▶ [SOURCE DATA]:
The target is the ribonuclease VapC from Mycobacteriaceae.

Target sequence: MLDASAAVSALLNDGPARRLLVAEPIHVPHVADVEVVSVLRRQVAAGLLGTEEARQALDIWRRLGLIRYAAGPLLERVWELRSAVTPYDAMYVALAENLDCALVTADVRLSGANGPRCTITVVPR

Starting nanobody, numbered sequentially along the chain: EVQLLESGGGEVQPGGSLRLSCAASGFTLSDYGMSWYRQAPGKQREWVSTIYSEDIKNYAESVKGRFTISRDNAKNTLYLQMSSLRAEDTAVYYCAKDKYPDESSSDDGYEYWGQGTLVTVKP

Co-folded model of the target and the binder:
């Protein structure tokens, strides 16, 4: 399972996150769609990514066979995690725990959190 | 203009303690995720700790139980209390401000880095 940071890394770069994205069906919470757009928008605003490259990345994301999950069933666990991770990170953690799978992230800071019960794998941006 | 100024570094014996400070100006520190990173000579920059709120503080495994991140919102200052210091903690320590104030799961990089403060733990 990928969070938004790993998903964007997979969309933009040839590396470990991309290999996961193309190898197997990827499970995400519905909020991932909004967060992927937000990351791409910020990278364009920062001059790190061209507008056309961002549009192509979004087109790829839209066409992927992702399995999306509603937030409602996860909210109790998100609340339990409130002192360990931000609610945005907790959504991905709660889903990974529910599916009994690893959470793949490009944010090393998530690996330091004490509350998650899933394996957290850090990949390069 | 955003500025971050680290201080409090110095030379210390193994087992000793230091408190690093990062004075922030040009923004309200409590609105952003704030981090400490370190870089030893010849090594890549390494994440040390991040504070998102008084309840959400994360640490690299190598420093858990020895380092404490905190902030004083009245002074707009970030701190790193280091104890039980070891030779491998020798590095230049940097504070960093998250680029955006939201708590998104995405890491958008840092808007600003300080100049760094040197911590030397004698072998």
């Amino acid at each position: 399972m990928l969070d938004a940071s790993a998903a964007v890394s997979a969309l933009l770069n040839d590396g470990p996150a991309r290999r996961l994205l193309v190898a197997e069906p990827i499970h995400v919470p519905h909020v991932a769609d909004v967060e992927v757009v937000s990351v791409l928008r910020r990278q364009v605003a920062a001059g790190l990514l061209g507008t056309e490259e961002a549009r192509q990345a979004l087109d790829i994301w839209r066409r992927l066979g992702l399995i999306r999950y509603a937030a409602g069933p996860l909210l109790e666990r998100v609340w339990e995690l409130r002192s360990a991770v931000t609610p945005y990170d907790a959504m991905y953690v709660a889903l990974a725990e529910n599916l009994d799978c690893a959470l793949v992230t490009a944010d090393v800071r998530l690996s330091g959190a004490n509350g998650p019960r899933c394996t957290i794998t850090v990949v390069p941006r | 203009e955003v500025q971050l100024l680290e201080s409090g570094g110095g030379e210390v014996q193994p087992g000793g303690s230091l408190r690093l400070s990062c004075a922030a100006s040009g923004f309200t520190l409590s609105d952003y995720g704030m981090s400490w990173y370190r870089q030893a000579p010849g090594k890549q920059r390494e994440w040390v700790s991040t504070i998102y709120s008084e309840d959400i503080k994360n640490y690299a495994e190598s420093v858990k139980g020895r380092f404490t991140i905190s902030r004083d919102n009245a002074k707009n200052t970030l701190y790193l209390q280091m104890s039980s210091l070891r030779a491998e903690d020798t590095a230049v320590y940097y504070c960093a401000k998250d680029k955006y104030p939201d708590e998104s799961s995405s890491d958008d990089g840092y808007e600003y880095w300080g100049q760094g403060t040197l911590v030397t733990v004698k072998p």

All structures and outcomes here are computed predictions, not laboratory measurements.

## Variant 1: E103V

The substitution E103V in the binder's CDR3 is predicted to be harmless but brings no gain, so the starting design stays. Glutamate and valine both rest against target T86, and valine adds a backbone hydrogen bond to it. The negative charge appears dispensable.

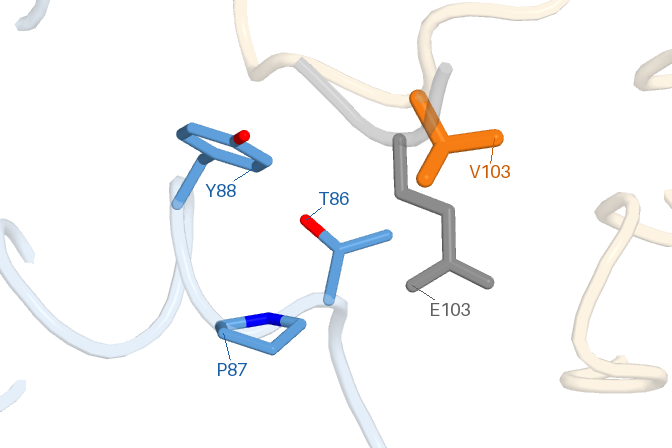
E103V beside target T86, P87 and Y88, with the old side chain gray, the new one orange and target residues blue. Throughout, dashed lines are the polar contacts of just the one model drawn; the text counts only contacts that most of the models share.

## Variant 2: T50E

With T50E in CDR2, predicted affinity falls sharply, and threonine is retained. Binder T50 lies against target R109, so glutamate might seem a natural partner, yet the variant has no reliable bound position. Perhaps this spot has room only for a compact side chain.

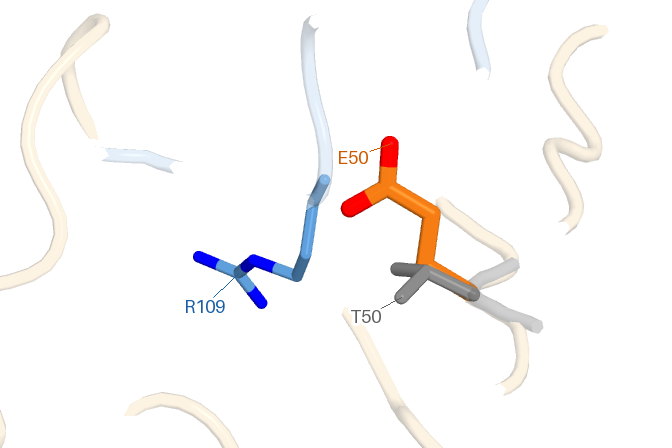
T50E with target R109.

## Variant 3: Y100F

* * *

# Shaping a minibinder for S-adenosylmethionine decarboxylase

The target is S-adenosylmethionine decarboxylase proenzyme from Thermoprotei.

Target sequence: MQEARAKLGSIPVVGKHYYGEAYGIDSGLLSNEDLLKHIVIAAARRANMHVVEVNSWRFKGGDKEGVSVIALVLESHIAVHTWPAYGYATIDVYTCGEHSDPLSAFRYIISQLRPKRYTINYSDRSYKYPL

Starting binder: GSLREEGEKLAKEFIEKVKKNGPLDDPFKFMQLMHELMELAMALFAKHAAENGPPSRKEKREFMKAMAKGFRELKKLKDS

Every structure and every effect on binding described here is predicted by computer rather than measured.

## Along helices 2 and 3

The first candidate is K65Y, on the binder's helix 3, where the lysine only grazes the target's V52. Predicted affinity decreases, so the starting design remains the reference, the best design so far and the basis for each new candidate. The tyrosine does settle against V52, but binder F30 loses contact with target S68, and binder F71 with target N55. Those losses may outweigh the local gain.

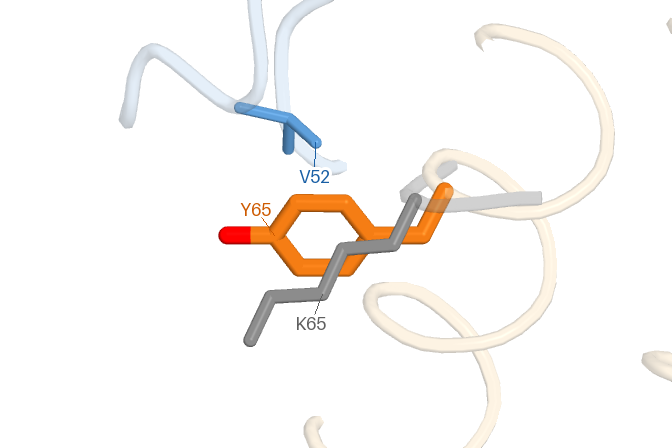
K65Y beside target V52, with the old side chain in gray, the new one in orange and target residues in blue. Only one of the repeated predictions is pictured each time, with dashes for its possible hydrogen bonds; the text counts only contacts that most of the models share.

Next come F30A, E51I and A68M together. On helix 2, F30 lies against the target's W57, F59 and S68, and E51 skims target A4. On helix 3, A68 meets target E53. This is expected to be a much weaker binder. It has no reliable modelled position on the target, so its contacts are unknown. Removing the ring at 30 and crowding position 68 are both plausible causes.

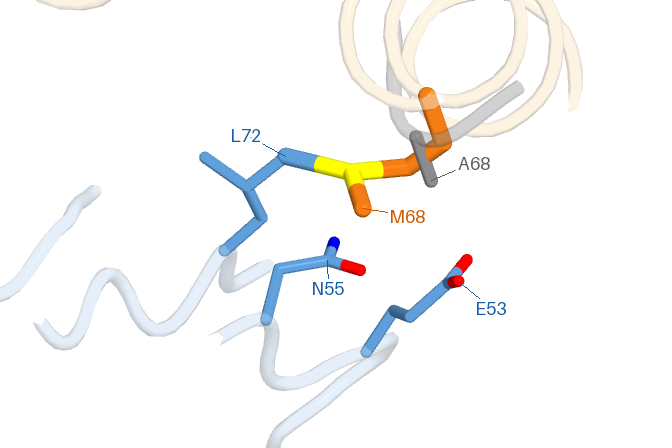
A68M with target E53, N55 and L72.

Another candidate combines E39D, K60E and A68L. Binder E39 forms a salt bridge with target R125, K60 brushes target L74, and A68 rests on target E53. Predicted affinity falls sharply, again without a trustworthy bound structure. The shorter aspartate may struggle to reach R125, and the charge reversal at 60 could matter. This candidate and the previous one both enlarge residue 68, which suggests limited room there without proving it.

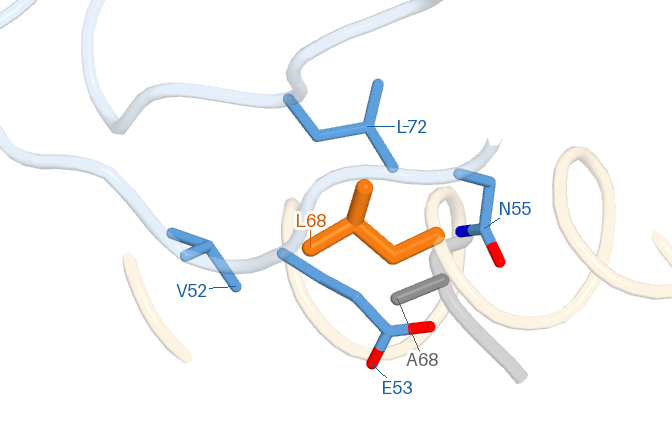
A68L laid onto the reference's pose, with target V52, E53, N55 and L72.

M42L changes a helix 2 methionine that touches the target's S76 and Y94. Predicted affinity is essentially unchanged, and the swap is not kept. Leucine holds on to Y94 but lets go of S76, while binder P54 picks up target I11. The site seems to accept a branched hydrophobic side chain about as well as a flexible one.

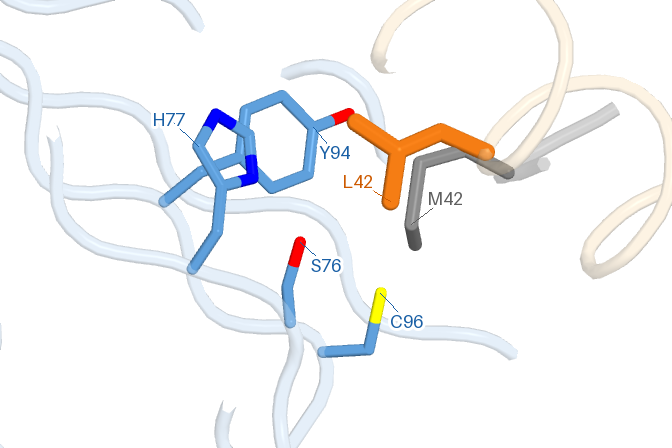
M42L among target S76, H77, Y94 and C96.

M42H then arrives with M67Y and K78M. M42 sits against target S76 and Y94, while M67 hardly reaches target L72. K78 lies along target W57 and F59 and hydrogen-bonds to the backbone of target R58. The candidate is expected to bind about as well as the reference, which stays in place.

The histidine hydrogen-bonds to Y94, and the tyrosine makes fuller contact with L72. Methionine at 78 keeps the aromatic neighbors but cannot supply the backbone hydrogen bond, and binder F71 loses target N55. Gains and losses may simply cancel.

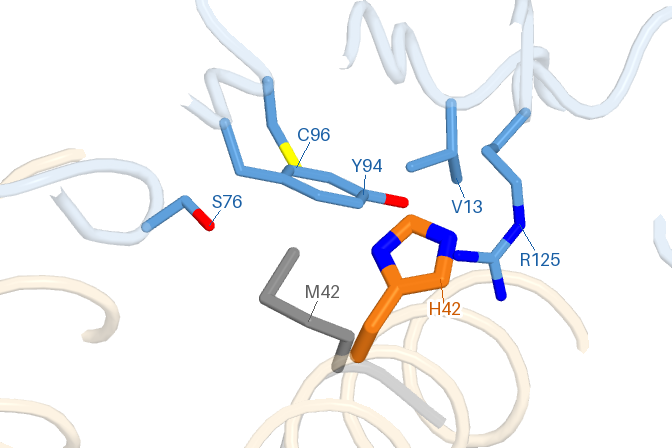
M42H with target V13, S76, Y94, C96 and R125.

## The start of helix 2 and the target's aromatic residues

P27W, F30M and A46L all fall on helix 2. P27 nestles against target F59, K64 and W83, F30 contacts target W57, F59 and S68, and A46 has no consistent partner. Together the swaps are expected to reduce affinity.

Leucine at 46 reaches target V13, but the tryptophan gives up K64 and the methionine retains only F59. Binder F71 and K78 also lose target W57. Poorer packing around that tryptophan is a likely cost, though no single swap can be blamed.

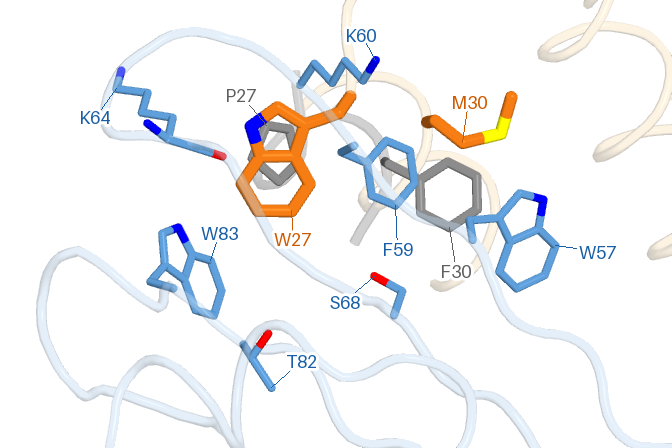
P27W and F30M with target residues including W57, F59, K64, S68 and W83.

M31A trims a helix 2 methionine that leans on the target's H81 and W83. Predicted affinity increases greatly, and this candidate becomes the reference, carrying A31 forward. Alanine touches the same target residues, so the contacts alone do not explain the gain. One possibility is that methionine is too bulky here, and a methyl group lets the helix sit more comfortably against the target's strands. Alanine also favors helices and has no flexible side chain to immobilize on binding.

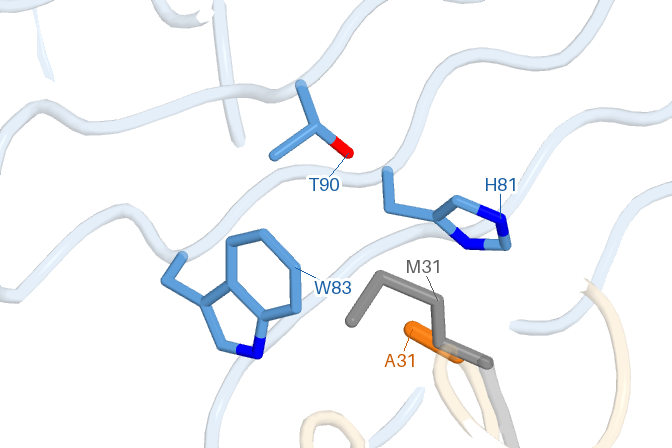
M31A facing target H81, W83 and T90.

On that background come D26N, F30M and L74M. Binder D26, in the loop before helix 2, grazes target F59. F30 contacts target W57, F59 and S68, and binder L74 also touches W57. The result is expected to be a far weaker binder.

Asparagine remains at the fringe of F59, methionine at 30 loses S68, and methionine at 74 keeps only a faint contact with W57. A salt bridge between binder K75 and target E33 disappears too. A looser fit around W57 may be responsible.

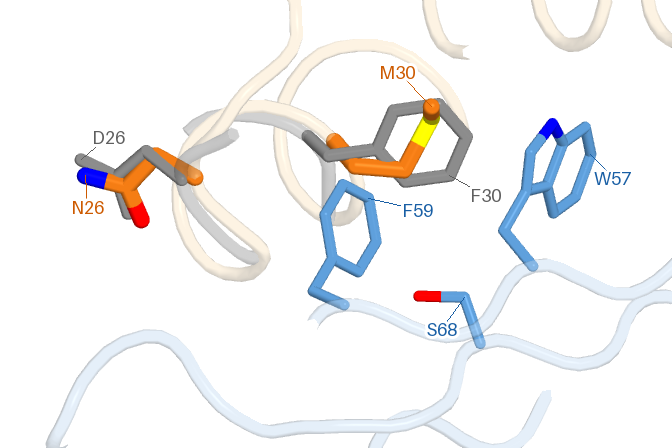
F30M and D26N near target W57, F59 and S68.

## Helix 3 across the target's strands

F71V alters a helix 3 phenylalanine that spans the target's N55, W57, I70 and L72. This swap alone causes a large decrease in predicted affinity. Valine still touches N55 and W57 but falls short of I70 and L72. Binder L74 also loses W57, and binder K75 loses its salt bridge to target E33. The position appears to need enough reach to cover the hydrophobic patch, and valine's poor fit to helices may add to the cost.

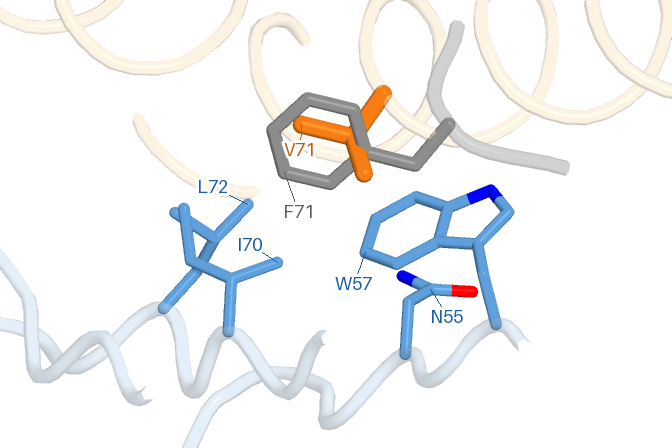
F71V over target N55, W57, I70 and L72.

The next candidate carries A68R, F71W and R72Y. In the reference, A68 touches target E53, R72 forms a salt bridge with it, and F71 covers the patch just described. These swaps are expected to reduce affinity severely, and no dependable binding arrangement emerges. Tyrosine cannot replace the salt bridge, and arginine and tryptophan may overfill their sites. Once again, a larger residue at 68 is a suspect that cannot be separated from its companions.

▶ [INSTRUCTIONS FOR THE TASK]:
Among the entries above, find the line with "M42L among target S76, H77, Y94 and C96." and repeat exactly from there through the line with "## The start", leaving out the pictures.

▶ [EXERCISE ANSWER]:
M42L among target S76, H77, Y94 and C96.

M42H then arrives with M67Y and K78M. M42 sits against target S76 and Y94, while M67 hardly reaches target L72. K78 lies along target W57 and F59 and hydrogen-bonds to the backbone of target R58. The candidate is expected to bind about as well as the reference, which stays in place.

The histidine hydrogen-bonds to Y94, and the tyrosine makes fuller contact with L72. Methionine at 78 keeps the aromatic neighbors but cannot supply the backbone hydrogen bond, and binder F71 loses target N55. Gains and losses may simply cancel.

M42H with target V13, S76, Y94, C96 and R125.

## The start of helix 2 and the target's aromatic residues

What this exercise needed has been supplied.